One block south,a mid-block development site at 309–311 Fifth Ave. between East 31st and East 32nd streets is on the market.The offering states that a developer can build a 141,000-square-foot residential tower.The property is expected to fetch about $375 a developable foot.

The owners of the four-story building at 241 Fifth Ave.between East 27th and East 28th streets have retained an investment broker to sell the site. They are asking $26.5 million. A developer could build a 19-story residential tower with 76 condominium units.

Massey Knakal Realty Services is marketing a development site at 158 Madison Ave. owned by Andrew Heiberger, of Buttonwood Real Estate. Buttonwood purchased the original site in 2005 for $11.37 million, or about $160 a developable foot. Since then, the company purchased air rights and other buildings, allowing a new developer to build an 85,000-square-foot condominium tower. The property is being offered for about $400 a developable foot.

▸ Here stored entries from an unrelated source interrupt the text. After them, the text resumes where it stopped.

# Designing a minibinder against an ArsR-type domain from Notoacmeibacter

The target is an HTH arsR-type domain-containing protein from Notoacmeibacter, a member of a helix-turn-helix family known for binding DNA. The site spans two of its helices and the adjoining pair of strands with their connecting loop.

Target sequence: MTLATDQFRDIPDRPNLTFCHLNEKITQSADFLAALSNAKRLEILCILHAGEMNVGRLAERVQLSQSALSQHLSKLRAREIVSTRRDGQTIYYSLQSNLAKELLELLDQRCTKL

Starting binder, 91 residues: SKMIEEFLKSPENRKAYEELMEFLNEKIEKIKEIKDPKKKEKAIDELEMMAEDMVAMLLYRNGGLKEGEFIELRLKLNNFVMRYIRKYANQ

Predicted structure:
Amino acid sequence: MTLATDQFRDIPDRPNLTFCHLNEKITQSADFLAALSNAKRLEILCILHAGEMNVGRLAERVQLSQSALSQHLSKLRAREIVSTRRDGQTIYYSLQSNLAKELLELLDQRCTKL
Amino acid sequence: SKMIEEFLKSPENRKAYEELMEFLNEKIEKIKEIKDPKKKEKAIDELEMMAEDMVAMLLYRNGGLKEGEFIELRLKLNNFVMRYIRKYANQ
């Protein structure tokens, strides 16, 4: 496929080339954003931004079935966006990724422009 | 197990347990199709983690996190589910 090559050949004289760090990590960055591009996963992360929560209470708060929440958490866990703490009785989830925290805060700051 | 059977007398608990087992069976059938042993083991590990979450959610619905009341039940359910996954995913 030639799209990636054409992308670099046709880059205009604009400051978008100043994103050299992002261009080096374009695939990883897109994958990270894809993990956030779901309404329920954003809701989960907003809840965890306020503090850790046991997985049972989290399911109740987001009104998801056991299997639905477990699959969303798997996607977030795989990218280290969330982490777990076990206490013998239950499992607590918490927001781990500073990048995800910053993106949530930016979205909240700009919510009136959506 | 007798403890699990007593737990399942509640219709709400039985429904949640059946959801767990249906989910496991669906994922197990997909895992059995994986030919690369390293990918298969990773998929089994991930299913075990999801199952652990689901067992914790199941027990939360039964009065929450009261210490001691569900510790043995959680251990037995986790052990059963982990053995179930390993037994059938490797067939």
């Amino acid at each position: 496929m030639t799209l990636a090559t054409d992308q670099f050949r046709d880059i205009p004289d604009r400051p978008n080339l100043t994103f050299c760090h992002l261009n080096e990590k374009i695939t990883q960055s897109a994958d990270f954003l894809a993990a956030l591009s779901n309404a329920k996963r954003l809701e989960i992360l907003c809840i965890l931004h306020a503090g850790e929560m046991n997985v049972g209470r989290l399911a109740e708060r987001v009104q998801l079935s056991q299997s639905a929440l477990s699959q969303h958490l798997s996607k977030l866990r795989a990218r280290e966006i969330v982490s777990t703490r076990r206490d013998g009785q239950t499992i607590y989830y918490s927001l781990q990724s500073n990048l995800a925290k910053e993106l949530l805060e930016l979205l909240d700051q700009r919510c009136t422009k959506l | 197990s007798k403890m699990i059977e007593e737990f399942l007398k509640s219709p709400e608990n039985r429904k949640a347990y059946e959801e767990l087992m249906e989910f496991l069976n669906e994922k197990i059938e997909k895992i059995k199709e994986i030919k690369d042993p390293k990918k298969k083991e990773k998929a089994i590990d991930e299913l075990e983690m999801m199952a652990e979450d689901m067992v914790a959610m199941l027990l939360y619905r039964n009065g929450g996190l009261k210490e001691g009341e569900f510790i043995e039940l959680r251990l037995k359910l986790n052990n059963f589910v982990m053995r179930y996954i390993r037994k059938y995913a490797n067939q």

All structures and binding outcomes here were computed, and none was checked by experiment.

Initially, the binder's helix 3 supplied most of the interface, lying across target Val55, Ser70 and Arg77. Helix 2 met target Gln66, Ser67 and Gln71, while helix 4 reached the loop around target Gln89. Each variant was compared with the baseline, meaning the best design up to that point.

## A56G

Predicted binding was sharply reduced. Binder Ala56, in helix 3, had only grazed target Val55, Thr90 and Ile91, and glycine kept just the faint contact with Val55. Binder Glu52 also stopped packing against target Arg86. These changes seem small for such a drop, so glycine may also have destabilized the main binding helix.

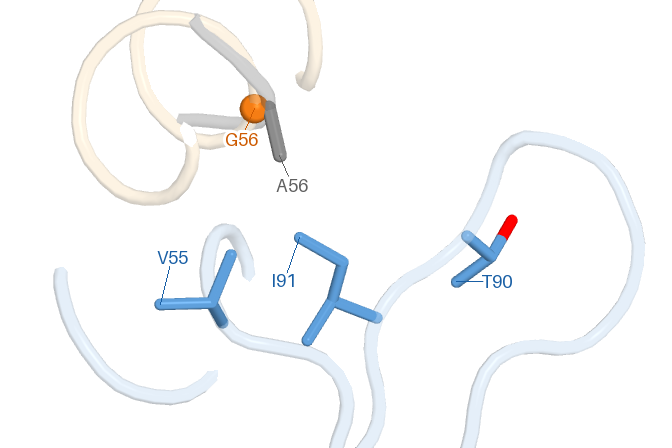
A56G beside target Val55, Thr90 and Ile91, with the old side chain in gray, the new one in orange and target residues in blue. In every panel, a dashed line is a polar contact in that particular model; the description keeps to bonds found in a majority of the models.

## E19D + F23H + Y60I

In Lower Manhattan, a 9,800-squarefoot parcel at 169 William St., or 33 Beekman Street, is being marketed for sale.The site, which presently serves as a parking garage owned by Jack Resnick & Sons, can accommodate a mixed-use residential tower or hotel of approximately 138,000 square feet. Industry leaders expect the property to sell for close to $42 million,or $300 a developable square foot.

Later this month, an announcement is expected from New York Law School about the sale of its land site at its campus in TriBeCa. The site is expected to fetch close to $400 a developable square foot for a residential development.

Hotelier owner Richard Born, principal of BD Hotels, an active developer of residential properties, is marketing for sale his residential site at 508–512 W. 42nd St. Industry leaders expect the site to fetch close to $100 million, or about $330 a developable foot.

Sites throughout the city will continue to fetch record prices this year. One must remember that the cost of land is only one element in the development process. The record-high costs of construction and financing, coupled with loss factors for common areas, make development very expensive. In Manhattan, few developments are being built for which the cost per developable square foot is less than $1,000 a square foot.With rising interest rates and a slight softening in sales, developers and lenders are being cautious in their decision process.